2. Explicitly Specify Parameters
# Do not rely on chat UI defaults
response = client.chat.completions.create(
model="gpt-4o-2024-08-06",
temperature=0.7, # Explicitly specified
top_p=1.0, # Explicitly specified
max_tokens=4096, # Explicitly specified
messages=[...]
)
3. Reproduce the System Prompt
There is an invisible system prompt in the chat UI. In the API, you need to set it yourself:
messages = [
{"role": "system", "content": "You are..."}, # Define yourself
{"role": "user", "content": "The actual prompt"}
]
4. Build a Test Environment
- Run the same prompt × same parameters multiple times to check for variance
- Note that Temperature=0 is not completely deterministic (especially with OpenAI)
- Save chat UI results as a baseline and compare with API results
5. Prepare for Version Updates
- Pinned versions also have an EOL (End of Life)
- Put a mechanism in place to monitor deprecation notices (each company's changelog and status page)

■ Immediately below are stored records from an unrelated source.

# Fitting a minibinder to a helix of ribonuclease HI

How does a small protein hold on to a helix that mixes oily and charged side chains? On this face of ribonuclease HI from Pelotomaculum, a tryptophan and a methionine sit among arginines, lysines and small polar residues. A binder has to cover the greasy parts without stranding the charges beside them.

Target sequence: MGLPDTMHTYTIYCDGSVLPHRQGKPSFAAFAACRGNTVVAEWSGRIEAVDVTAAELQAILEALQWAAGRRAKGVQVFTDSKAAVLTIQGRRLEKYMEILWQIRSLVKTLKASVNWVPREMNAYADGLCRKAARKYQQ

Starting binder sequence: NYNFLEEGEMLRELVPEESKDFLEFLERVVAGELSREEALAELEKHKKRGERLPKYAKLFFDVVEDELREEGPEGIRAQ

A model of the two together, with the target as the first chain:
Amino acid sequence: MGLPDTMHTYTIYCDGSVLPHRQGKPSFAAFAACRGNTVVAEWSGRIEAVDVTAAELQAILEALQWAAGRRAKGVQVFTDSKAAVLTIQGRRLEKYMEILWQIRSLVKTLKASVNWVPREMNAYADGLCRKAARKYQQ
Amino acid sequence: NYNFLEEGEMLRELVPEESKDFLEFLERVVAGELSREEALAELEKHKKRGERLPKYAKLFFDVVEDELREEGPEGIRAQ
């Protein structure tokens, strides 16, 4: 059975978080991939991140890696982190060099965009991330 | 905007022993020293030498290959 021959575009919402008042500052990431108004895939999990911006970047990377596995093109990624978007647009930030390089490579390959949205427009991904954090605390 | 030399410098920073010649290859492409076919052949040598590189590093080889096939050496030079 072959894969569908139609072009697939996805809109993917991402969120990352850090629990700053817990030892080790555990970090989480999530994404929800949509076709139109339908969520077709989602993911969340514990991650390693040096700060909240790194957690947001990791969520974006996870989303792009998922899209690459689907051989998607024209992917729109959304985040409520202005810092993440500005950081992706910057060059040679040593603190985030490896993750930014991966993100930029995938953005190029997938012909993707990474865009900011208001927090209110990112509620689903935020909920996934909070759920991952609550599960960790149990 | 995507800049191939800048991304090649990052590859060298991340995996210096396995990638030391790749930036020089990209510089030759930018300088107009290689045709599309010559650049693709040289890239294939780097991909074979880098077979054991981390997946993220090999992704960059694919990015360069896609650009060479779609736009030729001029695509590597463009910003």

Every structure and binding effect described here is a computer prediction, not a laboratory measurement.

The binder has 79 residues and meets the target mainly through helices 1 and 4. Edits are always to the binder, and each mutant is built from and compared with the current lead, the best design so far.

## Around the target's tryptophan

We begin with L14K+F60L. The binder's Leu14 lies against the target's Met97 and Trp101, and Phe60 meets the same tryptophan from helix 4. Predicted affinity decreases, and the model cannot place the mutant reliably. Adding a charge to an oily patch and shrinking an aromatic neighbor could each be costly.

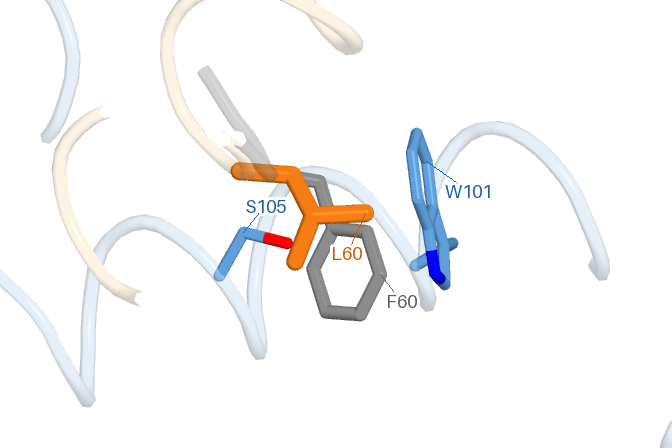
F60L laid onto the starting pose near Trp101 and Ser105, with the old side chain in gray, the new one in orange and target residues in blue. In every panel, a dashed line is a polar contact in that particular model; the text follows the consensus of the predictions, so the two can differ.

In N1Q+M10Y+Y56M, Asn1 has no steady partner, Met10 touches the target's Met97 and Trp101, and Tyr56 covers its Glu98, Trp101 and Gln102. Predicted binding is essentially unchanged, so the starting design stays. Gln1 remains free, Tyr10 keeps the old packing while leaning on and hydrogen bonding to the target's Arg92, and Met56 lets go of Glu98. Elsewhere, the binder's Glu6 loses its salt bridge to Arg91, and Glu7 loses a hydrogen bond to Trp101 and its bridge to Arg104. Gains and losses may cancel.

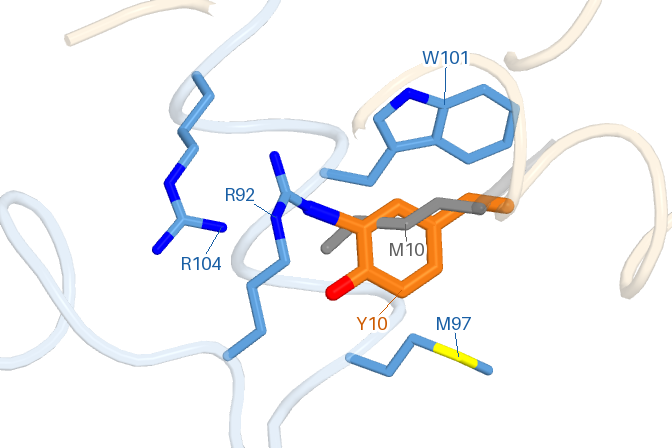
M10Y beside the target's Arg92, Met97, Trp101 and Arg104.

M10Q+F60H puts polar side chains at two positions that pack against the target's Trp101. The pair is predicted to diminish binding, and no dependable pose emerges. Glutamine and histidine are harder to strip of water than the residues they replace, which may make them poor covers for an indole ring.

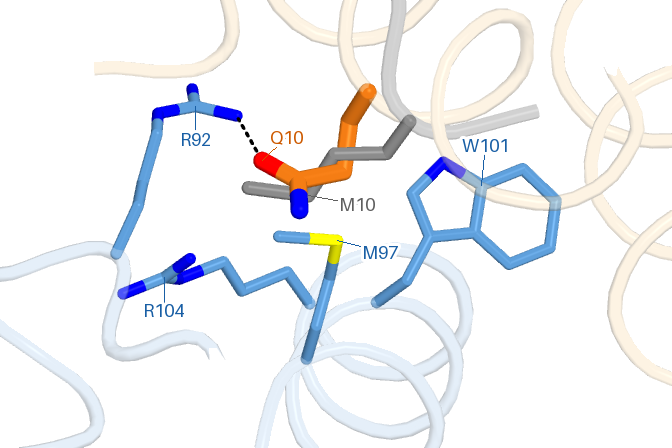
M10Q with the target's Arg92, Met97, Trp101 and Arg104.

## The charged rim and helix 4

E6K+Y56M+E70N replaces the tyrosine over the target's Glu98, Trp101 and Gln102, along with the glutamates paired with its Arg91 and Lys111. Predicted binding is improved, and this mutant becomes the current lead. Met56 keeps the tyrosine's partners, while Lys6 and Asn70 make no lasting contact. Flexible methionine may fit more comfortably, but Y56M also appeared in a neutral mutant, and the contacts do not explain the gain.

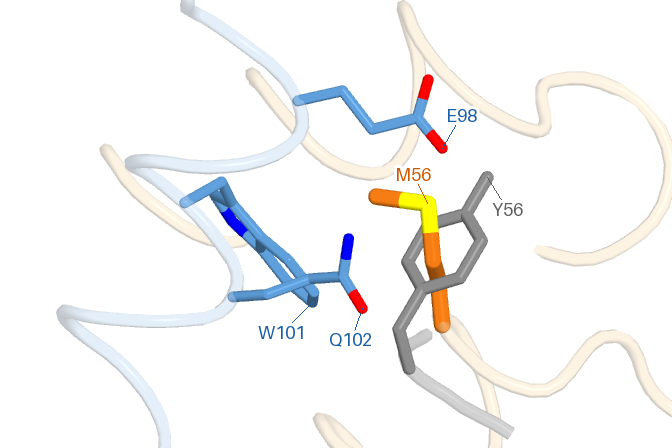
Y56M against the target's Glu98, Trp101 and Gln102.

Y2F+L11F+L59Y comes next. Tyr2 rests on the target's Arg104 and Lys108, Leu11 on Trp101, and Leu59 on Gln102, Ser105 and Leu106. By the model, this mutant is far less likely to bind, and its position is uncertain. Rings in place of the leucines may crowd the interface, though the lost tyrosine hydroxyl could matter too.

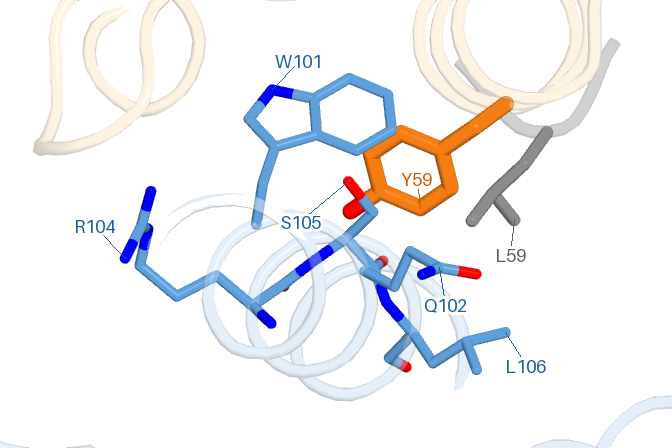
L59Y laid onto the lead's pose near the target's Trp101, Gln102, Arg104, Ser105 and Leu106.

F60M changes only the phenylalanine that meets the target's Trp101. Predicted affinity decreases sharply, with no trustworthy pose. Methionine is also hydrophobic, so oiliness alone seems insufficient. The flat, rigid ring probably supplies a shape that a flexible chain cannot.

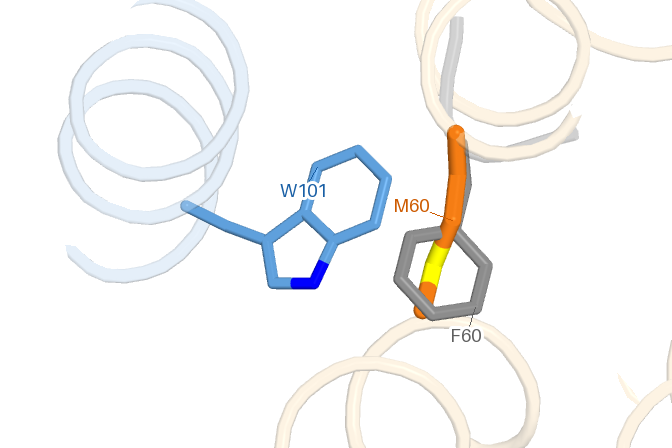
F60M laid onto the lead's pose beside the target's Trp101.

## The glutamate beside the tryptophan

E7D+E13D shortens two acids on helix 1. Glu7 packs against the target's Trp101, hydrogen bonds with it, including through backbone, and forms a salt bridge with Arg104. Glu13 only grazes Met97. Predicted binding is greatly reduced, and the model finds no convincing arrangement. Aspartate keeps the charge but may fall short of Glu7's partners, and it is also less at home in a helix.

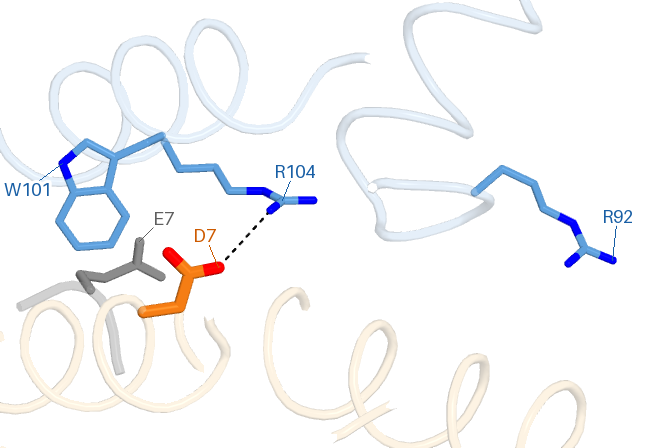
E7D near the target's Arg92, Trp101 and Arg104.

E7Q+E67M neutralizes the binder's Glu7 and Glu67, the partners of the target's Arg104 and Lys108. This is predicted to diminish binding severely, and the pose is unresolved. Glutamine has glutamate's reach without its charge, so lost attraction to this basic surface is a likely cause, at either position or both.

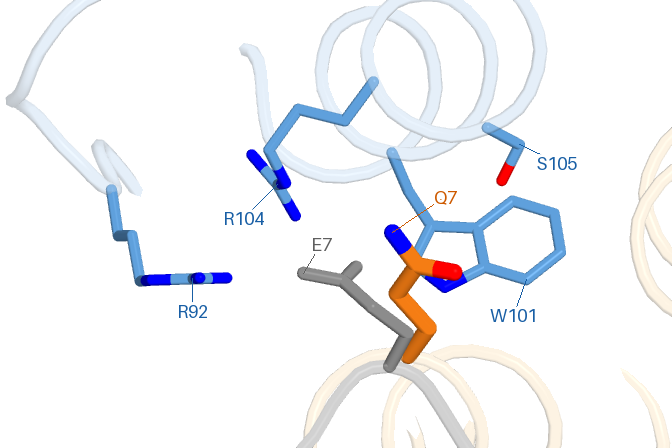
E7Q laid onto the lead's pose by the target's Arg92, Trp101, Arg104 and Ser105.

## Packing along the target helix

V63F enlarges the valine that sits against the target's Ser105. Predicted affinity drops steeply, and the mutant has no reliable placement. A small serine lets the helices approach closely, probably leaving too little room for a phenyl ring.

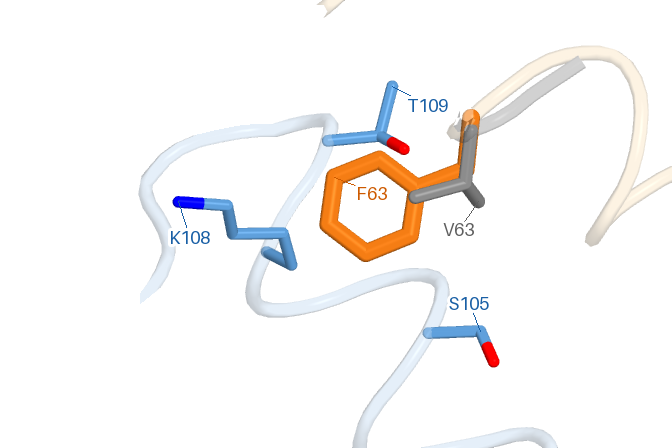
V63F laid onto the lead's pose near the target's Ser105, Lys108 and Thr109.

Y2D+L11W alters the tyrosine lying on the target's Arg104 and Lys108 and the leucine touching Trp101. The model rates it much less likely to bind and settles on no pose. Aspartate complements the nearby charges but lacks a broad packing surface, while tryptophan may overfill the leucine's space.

- Regularly conduct migration tests to new versions
Summary
| Lesson | Decision Criteria for Production |
|---|---|
| Chat UI is a "trial environment," not "production" | Prototype in UI, always re-validate production implementation via API |
| Aliases are convenient but unstable | Use pinned versions in production |
| Invisible settings influence results | Always explicitly set temperature, system prompt, and top_p |
| The same problem occurs with all providers | The same checklist can be used when switching providers |
As a framework: API (pinned version) = stable and reproducible, Chat UI = highly volatile (providers adjust at any time). Keeping this in mind will speed up root cause analysis when issues arise.